Biology, in reality, is anything but basic. Unfortunately, transgender and intersex people are simply too complex (the scientific term is “fucky”) to jam into Angus and Ethan, who took year 11 biology to cut up frogs. This doesn’t mean that whatever’s beyond the high school curriculum doesn’t exist. Biology is a beautifully infuriating science: the platypus lays eggs but is a mammal; there are over 900 species of Eucalyptus; the bluestreak cleaner wrasse, barramundi, and clownfish change sex as they mature and live in harems. Western science is not an end-all justification for everything. It’s subject to change, overwriting itself as we come to understand the world around us more.
Finally, the most irritating part, transitioning, is overwhelmingly the remedy for gender dysphoria. A review from Cornell University showed that 51 of the 55 available studies found that gender transition improved trans individuals’ overall well-being. Gender-affirming surgery has some of the lowest regret rates of any surgery available.

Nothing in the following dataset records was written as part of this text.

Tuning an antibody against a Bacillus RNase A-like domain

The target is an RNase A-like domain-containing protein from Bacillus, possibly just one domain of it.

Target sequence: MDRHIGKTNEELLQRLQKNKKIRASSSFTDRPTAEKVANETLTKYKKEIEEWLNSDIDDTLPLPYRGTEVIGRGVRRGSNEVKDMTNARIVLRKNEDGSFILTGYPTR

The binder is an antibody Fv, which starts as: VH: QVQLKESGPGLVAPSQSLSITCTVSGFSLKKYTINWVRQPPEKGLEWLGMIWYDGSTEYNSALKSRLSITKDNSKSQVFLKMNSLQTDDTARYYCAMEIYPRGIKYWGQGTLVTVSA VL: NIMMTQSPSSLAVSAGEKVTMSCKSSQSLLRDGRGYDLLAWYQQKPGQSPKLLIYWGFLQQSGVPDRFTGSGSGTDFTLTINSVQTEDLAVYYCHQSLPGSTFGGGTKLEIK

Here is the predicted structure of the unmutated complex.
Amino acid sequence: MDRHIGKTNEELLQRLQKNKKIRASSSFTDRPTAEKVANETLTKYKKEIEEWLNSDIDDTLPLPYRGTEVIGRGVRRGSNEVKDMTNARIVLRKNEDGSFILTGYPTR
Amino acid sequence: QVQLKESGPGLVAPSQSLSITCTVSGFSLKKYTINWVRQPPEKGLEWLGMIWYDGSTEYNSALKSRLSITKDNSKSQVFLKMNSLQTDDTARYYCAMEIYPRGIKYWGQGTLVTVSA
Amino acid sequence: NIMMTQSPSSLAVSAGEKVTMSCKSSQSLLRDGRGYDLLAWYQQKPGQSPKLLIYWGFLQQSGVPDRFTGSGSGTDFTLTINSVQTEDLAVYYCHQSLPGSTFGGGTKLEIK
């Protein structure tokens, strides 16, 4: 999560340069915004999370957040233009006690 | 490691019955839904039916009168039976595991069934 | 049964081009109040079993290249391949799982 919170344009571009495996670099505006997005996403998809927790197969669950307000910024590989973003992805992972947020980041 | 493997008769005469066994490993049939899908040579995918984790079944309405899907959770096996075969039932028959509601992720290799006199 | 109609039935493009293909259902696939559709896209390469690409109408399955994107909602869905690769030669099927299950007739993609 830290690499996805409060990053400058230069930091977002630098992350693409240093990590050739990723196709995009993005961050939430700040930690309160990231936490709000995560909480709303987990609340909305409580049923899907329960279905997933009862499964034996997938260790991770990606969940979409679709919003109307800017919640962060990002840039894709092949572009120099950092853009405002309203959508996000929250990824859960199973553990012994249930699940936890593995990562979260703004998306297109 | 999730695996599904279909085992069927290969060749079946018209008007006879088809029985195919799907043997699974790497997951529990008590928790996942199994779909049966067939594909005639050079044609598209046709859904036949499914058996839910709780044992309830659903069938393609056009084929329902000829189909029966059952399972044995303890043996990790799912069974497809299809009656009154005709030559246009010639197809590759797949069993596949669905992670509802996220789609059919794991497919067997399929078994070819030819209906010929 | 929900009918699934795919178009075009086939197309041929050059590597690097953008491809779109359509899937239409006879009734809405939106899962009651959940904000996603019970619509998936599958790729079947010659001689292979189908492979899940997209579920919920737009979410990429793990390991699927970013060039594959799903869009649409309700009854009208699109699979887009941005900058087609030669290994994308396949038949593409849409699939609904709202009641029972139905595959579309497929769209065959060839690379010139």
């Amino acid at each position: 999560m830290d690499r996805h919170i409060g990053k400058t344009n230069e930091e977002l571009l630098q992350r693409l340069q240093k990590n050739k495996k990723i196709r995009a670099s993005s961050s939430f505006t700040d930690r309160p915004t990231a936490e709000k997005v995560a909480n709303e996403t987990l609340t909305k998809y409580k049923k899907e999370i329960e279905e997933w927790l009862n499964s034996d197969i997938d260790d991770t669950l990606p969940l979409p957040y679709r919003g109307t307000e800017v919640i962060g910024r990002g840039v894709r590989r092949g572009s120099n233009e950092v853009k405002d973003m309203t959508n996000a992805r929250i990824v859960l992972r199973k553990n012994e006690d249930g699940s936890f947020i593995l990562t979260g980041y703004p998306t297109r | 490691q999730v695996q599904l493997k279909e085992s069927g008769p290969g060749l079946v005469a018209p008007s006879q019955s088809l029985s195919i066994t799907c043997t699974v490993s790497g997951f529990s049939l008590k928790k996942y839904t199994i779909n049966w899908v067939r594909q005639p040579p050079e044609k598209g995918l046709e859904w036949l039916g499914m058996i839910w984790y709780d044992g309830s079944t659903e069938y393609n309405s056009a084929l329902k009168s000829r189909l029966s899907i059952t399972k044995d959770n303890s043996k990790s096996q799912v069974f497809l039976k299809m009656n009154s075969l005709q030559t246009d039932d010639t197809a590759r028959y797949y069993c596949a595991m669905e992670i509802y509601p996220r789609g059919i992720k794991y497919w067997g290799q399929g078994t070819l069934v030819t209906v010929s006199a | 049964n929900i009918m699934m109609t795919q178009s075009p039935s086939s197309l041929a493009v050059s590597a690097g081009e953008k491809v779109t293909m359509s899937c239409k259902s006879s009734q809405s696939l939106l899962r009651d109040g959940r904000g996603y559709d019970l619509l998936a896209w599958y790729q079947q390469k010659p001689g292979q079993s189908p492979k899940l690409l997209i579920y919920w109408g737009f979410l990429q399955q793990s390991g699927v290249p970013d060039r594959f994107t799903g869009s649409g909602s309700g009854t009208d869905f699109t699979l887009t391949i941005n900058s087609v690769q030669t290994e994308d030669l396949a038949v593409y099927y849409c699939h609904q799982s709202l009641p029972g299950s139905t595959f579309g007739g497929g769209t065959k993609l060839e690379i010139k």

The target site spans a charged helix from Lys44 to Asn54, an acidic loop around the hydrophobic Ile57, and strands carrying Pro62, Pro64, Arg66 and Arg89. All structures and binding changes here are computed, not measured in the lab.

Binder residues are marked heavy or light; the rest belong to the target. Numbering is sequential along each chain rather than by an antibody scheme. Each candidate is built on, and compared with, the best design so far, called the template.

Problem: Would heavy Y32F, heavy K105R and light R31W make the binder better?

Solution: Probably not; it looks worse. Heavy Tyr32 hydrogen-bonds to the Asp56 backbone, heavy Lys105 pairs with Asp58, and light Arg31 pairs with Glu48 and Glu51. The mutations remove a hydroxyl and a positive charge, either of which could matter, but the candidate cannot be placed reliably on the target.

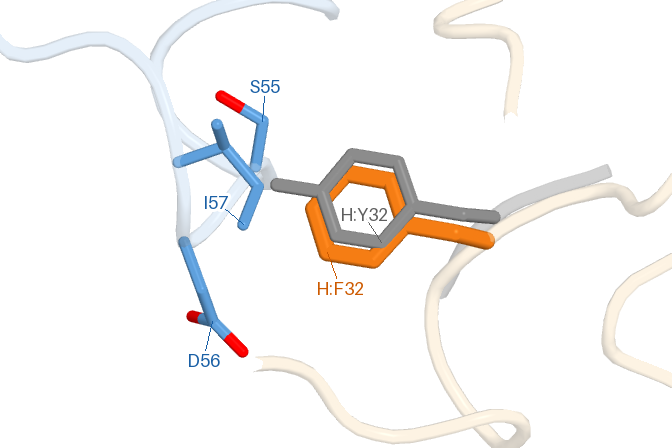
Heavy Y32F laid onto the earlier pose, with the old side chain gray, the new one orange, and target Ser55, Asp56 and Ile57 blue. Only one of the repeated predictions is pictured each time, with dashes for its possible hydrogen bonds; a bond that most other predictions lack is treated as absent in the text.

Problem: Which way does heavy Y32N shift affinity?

These gender transition studies exist in spite of the health field’s biased funding and samples, especially for women and other minorities. Research in medicine is famously filled with racial biases that lead to worse health outcomes and poorer treatment decisions. Similarly, trans people are famously understudied, and most studies that have been conducted have small samples. This, in turn, affects transgender healthcare, with even worse outcomes for transgender individuals of colour. I’m sure if you’re reading this and are on hormonal replacement therapy (HRT), you’ve heard the line: “Could this be a result of the hormonal replacement therapy?” The last time this happened to me, it was acid reflux from eating pasta with lemonade. Our bodies are still barely understood by the wider medical field, and it feels like there isn’t an effort to try and understand.
I wouldn’t be here if I were made to wait any longer for testosterone. If I didn’t get to socially transition at 16, I wouldn’t have graduated high school. My whole adolescence felt like being cocooned in black hoodies and r/asktransgender posts, and my friends were in the same boat. Transitioning saved our lives, hopefully letting us become slightly less maladjusted young adults. But transphobes don’t give a shit about us. Most haven’t even seen a trans before. We’re simply an easy scapegoat to distract from wider-ranging structural issues in society. Genocide is ok, but if Madeline gets to play casual soccer on a women’s team, the end times are coming and the American empire will fall. Gender ideology is coming for your kids, so vote for the coalition and have books banned, First Nations flags removed, and $9 bottles of milk. Good god, I’m exhausted, what the hell did we do?
The coelacanth didn’t wait until it was found alive to keep existing. The clownfish doesn’t need a troupe of specialists to change sex. Why do I need my existence to be peer-reviewed?